コロナ解雇7万人超を無視。菅内閣が目指す「冷たい国」ニッポン

kawai20201111
 

6日の時点で7万人を超えた、新型コロナウイルスの影響による解雇者数。リーマン・ショック時と同様、多くの非正規雇用者がその対象となっていますが、菅内閣からは彼らに救いの手を差し伸べる姿勢を見て取ることができません。そんな「見て見ぬふり」の政府に疑問を呈するのは、健康社会学者の河合薫さん。河合さんは自身のメルマガ『デキる男は尻がイイ-河合薫の『社会の窓』』で、今、非正規雇用のあり方を議論しない内閣を批判した上で、菅総理は「冷たい国」を目指しているとしか思えないと吐露しています。

プロフィール:河合薫(かわい・かおる)
健康社会学者(Ph.D.,保健学)、気象予報士。東京大学大学院医学系研究科博士課程修了(Ph.D)。ANA国際線CAを経たのち、気象予報士として「ニュースステーション」などに出演。2007年に博士号(Ph.D)取得後は、産業ストレスを専門に調査研究を進めている。主な著書に、同メルマガの連載を元にした『他人をバカにしたがる男たち』(日経プレミアムシリーズ)など多数。

目指すは「冷たい国」なのか?

“コロナ解雇”にあった人が7万人を超え、7万242人に達したことが明らかになりました(6日時点)。9月23日時点で6万人超でしたので、約ひと月半で1万人増えた計算です。

ただし、あくまでもこの「数字」は、全国の労働局やハローワークを通じて厚労省が集計したものですから、実際の人数はもっと多い可能性があります。

実際、私の元にも「夏場を乗り切ったので大丈夫だと思っていたのに、突然、契約更新はしないと言われた」という相談が相次いでいます。コロナの感染拡大が収束せず、アフターコロナの見通しも立たないため「だったらもう辞めてもらおう」と、雇用期間満了に基づく雇い止めが増えているのです。

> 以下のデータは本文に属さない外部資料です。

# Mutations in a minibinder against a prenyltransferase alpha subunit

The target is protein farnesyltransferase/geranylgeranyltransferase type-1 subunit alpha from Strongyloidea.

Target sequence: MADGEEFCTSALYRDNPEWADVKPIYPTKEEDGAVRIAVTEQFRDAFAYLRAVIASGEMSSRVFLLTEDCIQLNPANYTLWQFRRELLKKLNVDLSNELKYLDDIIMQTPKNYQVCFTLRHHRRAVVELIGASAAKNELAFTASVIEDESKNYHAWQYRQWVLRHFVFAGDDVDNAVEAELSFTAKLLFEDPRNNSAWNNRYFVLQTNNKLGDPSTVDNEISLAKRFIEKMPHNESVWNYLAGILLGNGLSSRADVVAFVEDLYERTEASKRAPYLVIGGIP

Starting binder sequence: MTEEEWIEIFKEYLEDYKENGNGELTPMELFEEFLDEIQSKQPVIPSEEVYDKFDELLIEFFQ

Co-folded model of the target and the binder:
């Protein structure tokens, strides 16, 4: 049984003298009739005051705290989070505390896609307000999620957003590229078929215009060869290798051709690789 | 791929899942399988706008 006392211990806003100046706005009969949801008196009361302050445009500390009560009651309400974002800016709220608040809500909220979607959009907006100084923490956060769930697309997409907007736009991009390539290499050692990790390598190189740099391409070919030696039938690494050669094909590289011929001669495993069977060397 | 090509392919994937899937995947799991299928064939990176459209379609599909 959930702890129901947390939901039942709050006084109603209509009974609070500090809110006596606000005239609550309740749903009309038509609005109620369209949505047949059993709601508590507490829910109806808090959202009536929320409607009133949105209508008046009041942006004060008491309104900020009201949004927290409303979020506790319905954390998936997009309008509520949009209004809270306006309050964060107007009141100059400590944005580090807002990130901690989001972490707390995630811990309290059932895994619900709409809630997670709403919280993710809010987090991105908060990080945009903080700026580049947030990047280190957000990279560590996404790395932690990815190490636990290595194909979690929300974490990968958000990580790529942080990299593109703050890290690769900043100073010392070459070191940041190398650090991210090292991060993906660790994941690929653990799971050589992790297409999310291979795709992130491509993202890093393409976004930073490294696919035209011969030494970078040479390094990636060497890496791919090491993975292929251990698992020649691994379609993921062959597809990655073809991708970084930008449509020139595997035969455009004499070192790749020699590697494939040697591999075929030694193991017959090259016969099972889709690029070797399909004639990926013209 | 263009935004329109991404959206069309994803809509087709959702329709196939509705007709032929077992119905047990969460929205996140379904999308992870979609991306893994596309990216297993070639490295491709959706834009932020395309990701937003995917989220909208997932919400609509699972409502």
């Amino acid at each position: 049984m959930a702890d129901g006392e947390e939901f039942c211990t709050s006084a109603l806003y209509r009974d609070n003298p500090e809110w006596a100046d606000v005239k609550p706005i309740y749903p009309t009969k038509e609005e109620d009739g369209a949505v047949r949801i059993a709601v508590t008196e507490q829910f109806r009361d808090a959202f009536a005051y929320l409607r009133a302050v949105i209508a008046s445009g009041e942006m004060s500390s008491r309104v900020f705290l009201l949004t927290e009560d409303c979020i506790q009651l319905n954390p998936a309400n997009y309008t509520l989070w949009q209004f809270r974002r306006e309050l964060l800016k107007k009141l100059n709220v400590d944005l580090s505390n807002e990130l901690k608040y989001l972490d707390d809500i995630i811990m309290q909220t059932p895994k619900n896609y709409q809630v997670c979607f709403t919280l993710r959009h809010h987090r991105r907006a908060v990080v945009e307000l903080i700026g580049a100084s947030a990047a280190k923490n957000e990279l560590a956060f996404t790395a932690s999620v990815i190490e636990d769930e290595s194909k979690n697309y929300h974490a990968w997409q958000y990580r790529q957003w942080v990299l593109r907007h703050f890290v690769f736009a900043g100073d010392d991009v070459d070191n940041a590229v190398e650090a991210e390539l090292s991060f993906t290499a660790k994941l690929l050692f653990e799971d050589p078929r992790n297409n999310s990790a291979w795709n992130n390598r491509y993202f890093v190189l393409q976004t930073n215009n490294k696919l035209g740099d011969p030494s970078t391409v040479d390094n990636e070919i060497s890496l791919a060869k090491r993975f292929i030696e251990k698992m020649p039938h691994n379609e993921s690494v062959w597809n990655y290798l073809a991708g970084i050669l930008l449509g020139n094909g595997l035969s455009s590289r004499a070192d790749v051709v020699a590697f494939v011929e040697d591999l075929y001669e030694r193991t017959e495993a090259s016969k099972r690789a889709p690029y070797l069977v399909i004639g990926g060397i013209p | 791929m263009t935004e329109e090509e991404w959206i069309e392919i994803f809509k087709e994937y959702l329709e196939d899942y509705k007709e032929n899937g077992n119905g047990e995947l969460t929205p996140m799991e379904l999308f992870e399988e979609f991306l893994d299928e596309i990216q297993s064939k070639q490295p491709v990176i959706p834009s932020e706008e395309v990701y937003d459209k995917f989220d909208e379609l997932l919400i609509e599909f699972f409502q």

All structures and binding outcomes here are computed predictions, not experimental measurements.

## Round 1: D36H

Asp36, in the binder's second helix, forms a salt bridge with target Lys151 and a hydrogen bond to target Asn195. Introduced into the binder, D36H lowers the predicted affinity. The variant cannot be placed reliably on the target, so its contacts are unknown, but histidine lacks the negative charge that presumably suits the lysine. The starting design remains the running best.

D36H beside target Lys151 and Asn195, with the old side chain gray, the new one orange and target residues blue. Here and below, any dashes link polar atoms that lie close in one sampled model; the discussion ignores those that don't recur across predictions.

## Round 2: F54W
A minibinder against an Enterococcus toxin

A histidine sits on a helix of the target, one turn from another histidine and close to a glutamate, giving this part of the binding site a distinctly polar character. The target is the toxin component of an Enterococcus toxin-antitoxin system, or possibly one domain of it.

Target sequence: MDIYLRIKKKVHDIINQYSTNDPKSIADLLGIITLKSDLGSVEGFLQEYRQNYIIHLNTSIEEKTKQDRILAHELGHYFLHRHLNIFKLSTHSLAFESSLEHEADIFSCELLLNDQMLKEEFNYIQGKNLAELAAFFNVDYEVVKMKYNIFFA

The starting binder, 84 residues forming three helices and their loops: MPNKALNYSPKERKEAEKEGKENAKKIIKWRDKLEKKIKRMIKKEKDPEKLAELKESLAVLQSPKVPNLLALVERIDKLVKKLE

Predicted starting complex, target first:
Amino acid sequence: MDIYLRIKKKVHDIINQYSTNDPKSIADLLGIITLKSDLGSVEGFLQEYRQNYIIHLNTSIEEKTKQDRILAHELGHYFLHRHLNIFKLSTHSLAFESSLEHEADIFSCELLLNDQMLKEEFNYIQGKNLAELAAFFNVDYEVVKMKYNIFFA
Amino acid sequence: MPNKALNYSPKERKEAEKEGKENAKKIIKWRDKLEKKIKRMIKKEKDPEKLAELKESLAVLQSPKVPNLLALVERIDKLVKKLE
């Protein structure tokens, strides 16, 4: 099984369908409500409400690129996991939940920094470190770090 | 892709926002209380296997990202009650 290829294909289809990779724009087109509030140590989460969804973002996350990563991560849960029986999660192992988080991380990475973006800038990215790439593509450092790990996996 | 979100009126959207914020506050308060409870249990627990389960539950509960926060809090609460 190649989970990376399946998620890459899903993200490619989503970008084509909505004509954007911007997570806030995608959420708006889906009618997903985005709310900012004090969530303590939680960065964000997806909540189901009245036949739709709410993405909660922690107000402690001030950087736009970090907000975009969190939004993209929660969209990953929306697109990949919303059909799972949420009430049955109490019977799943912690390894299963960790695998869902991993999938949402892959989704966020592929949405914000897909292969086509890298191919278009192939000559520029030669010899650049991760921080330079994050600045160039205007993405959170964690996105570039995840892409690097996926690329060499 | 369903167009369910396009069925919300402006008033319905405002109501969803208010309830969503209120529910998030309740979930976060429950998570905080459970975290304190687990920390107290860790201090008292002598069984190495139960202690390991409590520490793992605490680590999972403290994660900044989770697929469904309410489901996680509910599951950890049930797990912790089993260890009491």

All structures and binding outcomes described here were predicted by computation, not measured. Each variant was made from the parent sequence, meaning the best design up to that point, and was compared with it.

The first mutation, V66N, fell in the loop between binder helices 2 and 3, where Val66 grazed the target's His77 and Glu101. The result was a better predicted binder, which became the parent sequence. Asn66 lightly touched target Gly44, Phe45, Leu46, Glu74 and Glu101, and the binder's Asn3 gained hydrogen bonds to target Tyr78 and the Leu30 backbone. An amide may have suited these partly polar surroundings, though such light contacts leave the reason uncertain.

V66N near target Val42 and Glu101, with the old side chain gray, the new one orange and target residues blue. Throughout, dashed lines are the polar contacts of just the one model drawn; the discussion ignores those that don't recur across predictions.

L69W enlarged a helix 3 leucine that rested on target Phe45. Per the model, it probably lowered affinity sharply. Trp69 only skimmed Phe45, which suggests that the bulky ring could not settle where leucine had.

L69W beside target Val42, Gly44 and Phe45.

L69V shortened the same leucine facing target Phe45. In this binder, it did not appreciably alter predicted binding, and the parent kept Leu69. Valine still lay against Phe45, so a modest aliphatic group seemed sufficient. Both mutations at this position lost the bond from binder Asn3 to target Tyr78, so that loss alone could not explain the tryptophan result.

経営者の方たちに意見を聞くと、「あと2年くらいは人員整理を進めざるをえない」という人がかなり多い。最初は非正規、ついで希望退職の増員、それでも足りない場合は、中高年を中心としたリストラを実行することになる、というのです。

一方で、リーマンの時に採用を抑えたあとの苦い経験から、「会社のニーズにあった能力を持つ新卒や中途は積極的に採用する」という意見も少なくありませんした。

いずれにせよ、今回の「7万人超」という数字を、メディアは「増加ペースは鈍化」「すでに再就職した人もいる」といった具合に、楽観的に捉えていますが、実態はかなり厳しい。しかも、アフターコロナを見越して「人に頼らない経営」を進めている企業も多いので、「人」が働く環境はますます厳しさを増していく事でしょう。

そんな中、菅首相が「アフターコロナに向けた環境に投資する」ための経済対策を指示したと報じられました。しかし、その内容を見る限り、コロナで浮き彫りになった「非正規雇用」問題や、社会福祉政策への言及はありませんでした。

2008年のリーマン・ショックで「派遣切り」が問題になった時には、非正規労働者を守るための法整備が進められたのに、今回は完全に「見て見ぬふり」です。

例えば、リーマン後は「やむを得ない事由がなければ、契約期間満了まで解雇できない」とする労働契約法の改正や、同じ会社で契約期間が5年を超えた場合は、無期雇用に転換することが義務付けられました(本人の申し出による)。

つまり、「人」を主役とするセーフティネットの整備を進めたのです。

もっとも、法律の隙間をつつく“あざとい解雇”は後を立ちませんでしたし、正社員化が進む一方で、女性やシニア層の「新しい労働者」の多くは非正規で雇用され、非正規で働く人たちは増え続けました。

それでも、国が「非正規の不安定さ」を議論の俎上にあげ、動いたことは確かです。